Personal information
- Full name: Jason Burnham
- Born: 13 January 1972 (age 53)

Playing information
- Position: Hooker, Lock, Five-eighth
Club
| Years | Team | Pld | T | G | FG | P |
| 1994–00 | Canberra | 60 | 2 | 0 | 0 | 8 |
- Source: As of 30 January 2023

= Jason Burnham (rugby league) =

Australian rugby league footballer

Jason Burnham is an Australian former professional rugby league footballer who played in the 1990s and 2000s. He played for Canberra in the NSWRL/ARL/Super League and NRL competitions.

==Playing career==
Burnham made his first grade debut for Canberra in round 7 of the 1994 NSWRL season against Manly at Bruce Stadium. Burnham played three games for Canberra that season as the club won their third premiership. Over the next two years, Burnham played mostly from the interchange bench and struggled to break into the starting side. In 1996, Burnham got to experience finals football for the first time as he was called in the Canberra team for their qualifying final against St. George which Canberra lost 16-14.
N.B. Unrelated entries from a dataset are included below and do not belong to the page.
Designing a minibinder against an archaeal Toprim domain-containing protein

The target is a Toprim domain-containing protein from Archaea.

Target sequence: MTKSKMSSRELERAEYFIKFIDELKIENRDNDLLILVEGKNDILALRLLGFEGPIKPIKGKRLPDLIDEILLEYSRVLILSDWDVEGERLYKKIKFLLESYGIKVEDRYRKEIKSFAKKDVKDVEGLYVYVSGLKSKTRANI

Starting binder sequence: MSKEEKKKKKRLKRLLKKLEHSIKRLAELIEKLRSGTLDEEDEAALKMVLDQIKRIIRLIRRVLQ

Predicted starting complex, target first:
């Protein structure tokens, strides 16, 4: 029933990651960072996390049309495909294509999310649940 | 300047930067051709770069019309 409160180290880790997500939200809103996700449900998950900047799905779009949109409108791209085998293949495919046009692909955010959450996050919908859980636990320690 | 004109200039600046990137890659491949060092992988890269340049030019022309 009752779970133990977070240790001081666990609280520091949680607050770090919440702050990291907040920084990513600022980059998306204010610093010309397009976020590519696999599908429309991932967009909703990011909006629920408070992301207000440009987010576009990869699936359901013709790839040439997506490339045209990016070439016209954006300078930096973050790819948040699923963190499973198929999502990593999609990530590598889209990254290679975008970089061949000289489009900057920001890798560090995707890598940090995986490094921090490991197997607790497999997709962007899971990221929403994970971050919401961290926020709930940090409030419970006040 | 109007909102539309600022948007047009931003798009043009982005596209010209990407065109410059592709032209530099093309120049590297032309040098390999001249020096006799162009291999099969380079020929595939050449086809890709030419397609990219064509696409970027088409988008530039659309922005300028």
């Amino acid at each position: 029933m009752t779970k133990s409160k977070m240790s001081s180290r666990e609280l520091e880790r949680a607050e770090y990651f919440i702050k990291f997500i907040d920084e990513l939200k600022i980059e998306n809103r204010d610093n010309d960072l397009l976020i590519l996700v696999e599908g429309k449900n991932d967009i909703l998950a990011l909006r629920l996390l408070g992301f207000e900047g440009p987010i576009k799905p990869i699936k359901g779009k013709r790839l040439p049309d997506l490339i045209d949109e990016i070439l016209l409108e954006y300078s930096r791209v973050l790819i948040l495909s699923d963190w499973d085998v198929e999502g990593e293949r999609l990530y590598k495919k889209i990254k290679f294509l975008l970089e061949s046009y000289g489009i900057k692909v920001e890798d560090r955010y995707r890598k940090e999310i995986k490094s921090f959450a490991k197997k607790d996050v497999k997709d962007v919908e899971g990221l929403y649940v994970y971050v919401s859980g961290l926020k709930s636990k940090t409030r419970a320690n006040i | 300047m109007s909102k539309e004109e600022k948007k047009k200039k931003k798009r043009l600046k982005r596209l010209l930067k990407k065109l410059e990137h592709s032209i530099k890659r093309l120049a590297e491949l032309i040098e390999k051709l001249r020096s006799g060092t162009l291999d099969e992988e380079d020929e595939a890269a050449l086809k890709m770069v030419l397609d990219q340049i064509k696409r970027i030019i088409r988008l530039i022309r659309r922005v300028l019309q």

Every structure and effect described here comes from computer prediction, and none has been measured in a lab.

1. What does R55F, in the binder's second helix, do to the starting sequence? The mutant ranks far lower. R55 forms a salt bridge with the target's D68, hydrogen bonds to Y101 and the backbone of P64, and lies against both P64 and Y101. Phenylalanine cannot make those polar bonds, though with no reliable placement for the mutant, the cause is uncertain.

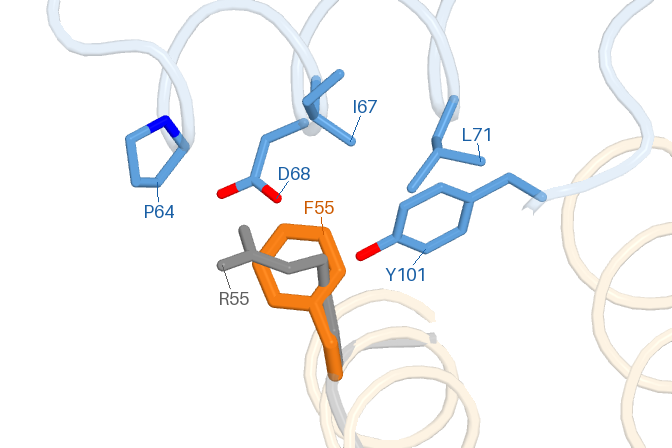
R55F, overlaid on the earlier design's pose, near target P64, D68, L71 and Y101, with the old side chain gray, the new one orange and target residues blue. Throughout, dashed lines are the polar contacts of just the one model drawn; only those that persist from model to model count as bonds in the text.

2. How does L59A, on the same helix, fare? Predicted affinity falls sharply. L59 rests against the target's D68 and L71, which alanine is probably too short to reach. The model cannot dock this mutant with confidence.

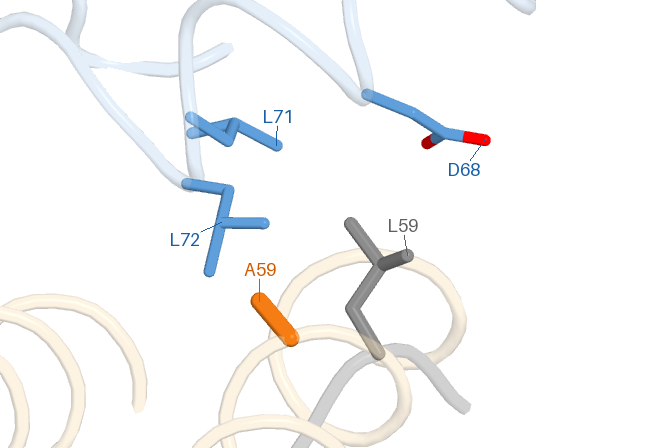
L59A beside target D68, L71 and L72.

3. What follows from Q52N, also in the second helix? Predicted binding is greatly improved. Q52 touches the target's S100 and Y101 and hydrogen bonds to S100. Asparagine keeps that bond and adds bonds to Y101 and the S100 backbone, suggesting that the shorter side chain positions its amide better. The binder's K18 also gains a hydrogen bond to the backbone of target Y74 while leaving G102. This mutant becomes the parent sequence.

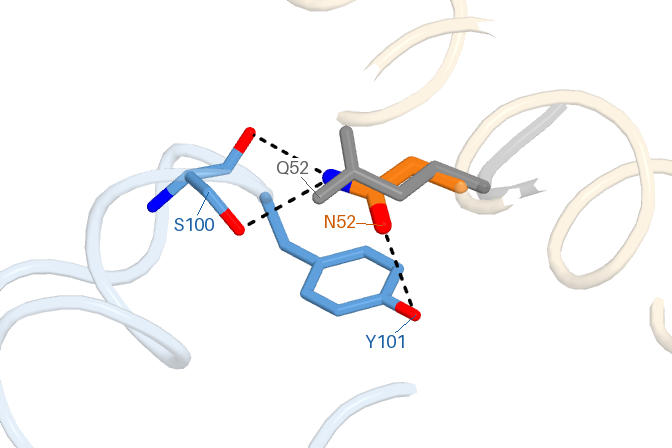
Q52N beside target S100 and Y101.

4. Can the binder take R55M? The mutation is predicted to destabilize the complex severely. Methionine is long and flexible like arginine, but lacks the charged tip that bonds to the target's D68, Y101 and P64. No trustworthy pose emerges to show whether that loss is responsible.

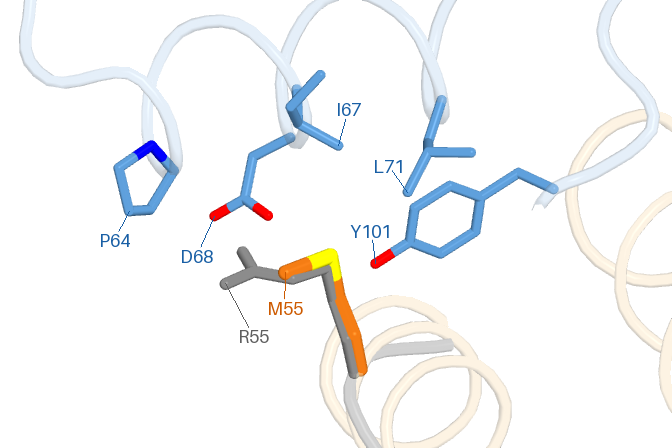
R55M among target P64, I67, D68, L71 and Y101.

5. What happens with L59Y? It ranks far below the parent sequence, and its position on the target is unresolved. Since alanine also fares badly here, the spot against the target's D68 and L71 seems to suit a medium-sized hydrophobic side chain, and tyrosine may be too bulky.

In 1997, Canberra joined the rival Super League competition for its one and only season. Burnham played 20 matches for Canberra as they reached the preliminary final where they lost 10-4 against Cronulla. This would be the last time Canberra would make a preliminary final until the 2016 NRL season. Over the next three years, Burnham would only make 20 appearances for Canberra and he was released at the end of the 2000 NRL season.